U.S. Government Shutdown Looms: Effect on Patent Filing and Prosecution

We have received the following press release from the U.S. Patent and Trademark Office:

USPTO Prepares for Possible Government Shutdown

In the event of a government shutdown on April 9, 2011, the United States Patent and Trademark Office will remain open and continue to operate as usual for a period of six business days – through Monday, April 18, 2011 -- because the USPTO has enough available reserves, not linked to the current fiscal year, to remain in operation until then. Should a shutdown occur and continue longer than the six-day period, we anticipate that limited staff will be able to continue to work to accept new electronic applications and maintain IT infrastructure, among other functions. More information will be posted on [the USPTO] website as it becomes available. Thank you.

Sunday, April 3, 2011

Mr. Shaw and the Flashing Cat's Eyes

You know those little reflectors in the middle of the road that show you where the lanes are?  Someone had to invent them.  And someone did.  On April 3, 1934, Mr. Percy Shaw applied for a British patent entitled "Improvements relating to Blocks for Road Surface."   

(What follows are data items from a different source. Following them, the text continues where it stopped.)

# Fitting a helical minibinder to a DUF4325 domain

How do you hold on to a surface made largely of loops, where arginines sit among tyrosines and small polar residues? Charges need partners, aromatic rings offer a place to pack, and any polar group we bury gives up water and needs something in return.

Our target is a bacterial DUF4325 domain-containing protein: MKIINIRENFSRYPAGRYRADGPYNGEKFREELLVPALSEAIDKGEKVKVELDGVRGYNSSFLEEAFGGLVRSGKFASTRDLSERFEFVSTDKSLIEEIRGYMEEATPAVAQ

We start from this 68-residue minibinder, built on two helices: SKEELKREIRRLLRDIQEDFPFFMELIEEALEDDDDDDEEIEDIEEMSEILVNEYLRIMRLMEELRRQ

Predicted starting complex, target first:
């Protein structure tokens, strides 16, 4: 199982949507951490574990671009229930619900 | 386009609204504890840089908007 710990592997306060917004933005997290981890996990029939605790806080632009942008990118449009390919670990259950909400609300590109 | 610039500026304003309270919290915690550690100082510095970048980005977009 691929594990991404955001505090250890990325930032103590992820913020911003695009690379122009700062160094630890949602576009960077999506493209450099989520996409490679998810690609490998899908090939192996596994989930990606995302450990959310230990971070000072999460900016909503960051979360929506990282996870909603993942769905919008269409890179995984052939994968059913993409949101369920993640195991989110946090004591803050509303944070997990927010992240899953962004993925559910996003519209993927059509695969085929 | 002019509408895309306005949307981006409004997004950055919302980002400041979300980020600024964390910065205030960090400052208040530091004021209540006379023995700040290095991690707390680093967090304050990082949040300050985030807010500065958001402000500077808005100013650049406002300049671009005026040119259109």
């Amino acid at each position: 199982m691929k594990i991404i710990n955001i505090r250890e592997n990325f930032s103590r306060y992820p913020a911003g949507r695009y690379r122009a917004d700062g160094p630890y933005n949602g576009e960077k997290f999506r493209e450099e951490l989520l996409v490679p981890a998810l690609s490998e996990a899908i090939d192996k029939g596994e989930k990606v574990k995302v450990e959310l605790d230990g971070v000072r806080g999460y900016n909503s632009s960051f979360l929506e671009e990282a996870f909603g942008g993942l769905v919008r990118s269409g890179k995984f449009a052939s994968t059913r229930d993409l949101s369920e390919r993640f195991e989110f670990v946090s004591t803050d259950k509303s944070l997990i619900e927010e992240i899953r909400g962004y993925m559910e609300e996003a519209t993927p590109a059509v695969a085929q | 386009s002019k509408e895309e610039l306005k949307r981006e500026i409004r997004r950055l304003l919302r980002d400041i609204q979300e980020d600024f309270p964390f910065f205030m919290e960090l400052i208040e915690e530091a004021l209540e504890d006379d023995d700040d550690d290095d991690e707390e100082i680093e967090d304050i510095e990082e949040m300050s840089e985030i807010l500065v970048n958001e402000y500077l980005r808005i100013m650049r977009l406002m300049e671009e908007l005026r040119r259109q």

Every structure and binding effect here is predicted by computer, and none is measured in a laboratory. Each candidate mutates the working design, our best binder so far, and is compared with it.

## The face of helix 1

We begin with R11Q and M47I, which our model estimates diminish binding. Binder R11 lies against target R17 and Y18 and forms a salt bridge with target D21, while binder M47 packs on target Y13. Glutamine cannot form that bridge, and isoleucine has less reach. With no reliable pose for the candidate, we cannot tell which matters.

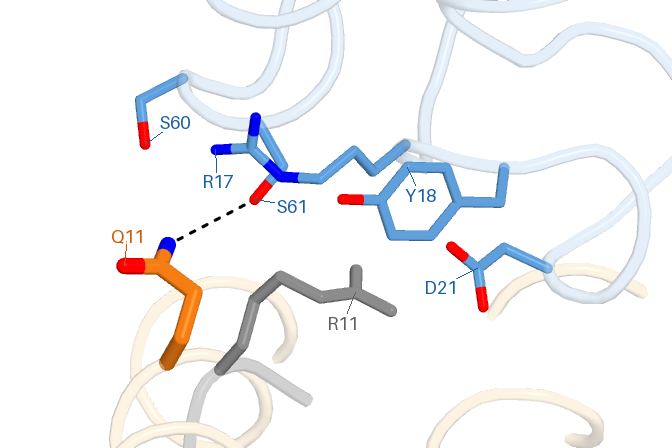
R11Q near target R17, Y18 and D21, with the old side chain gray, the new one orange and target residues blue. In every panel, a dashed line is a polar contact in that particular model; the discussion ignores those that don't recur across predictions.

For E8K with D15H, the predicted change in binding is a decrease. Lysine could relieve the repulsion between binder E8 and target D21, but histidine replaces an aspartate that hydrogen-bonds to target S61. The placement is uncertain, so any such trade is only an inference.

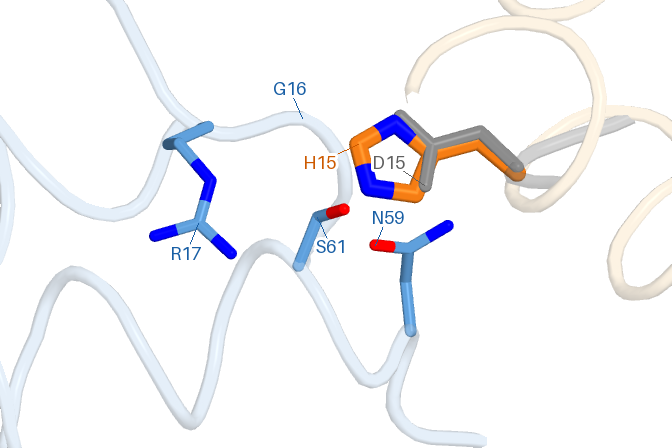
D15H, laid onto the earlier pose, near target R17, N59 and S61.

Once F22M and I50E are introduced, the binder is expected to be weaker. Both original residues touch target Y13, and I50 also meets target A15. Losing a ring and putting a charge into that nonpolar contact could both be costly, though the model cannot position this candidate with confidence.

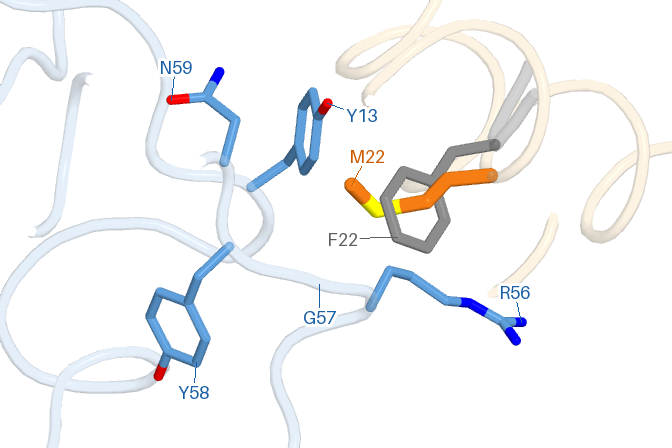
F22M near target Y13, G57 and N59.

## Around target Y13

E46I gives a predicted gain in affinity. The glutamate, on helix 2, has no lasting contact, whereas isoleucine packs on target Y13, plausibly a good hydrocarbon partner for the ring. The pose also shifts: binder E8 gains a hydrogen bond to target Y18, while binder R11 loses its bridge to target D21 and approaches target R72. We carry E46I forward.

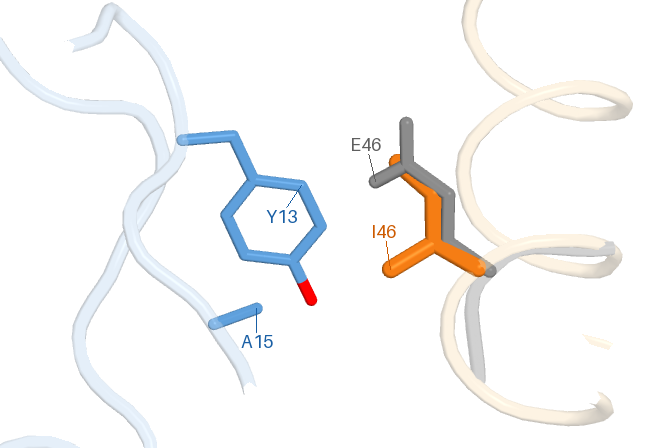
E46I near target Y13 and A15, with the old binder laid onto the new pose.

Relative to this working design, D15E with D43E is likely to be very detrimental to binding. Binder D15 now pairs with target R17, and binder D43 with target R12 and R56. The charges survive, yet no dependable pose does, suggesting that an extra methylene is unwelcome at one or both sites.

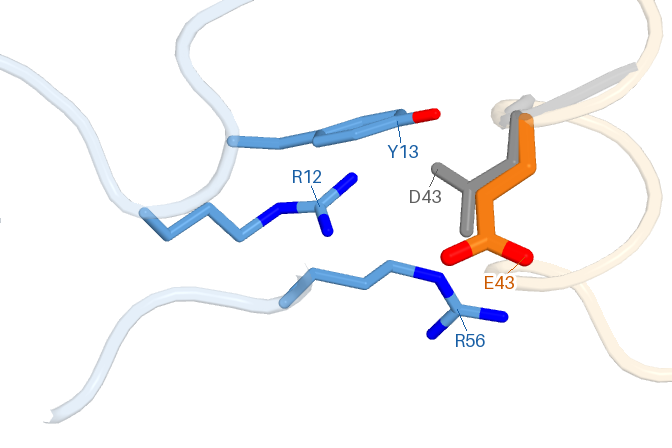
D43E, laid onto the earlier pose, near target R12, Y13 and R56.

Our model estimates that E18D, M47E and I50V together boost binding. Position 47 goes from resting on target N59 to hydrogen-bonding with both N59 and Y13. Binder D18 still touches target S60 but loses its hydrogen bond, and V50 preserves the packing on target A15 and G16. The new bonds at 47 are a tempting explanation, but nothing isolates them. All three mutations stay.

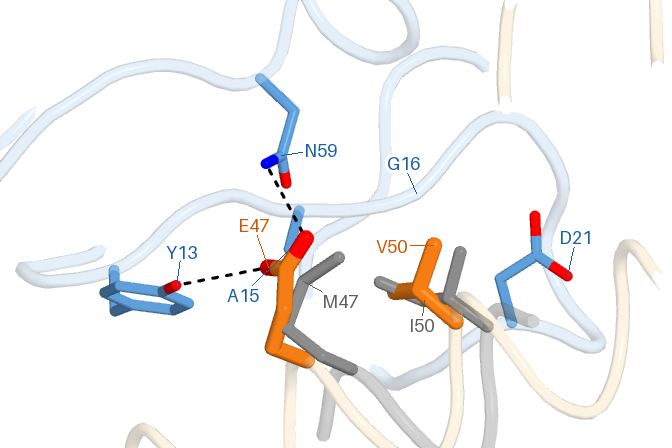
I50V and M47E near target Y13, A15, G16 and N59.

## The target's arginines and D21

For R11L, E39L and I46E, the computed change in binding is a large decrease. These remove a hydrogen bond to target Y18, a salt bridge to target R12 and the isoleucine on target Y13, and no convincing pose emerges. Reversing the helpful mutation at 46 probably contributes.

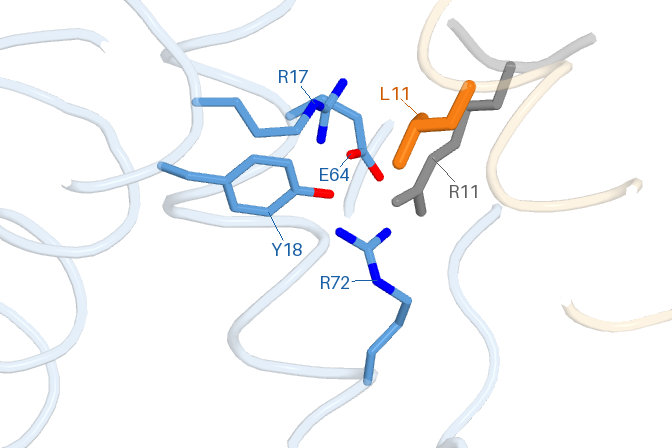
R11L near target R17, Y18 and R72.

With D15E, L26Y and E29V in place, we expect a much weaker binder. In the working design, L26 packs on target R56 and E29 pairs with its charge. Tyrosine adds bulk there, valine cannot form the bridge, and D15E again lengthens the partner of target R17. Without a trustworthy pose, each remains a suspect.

A key aspect of the invention was not only that they reflected the light from oncoming cars but that their raised surfaces “yield when travelled over by a vehicle wheel and sink to the level of the road surface," so that they would not be damaged when run over by vehicle tires or, worse, a snow plow.  They were mounted on a resilient white rubber cushion in a metal holder below the road surface so that they could be pushed down and pop right back up again.

As the story goes, Mr. Shaw was driving down the curvy road from the Old Dolphin public house in the town of Clayton Heights to his home in Halifax.  As Mr. Shaw was rounding a curve, a cat on a fence along the edge of the road looked at the car – and its eyes reflected his headlights back to Shaw, allowing him turn and stay on the road.  That's how he got the idea.

According to British patent No. 436,290, Mr. Shaw’s first claim reads, “A block of the type specified for road surface marking wherein the base of the rubber filling is partially supported within the metal holder so that the filling will yield by displacement and deformation or by either, when travelled over by a vehicle wheel or stepped upon by a pedestrian and sink to the level of the road surface or thereabouts.”  

Based on his invention, Mr. Shaw started Reflecting Roadstuds Ltd. to manufacture and sell his reflectors.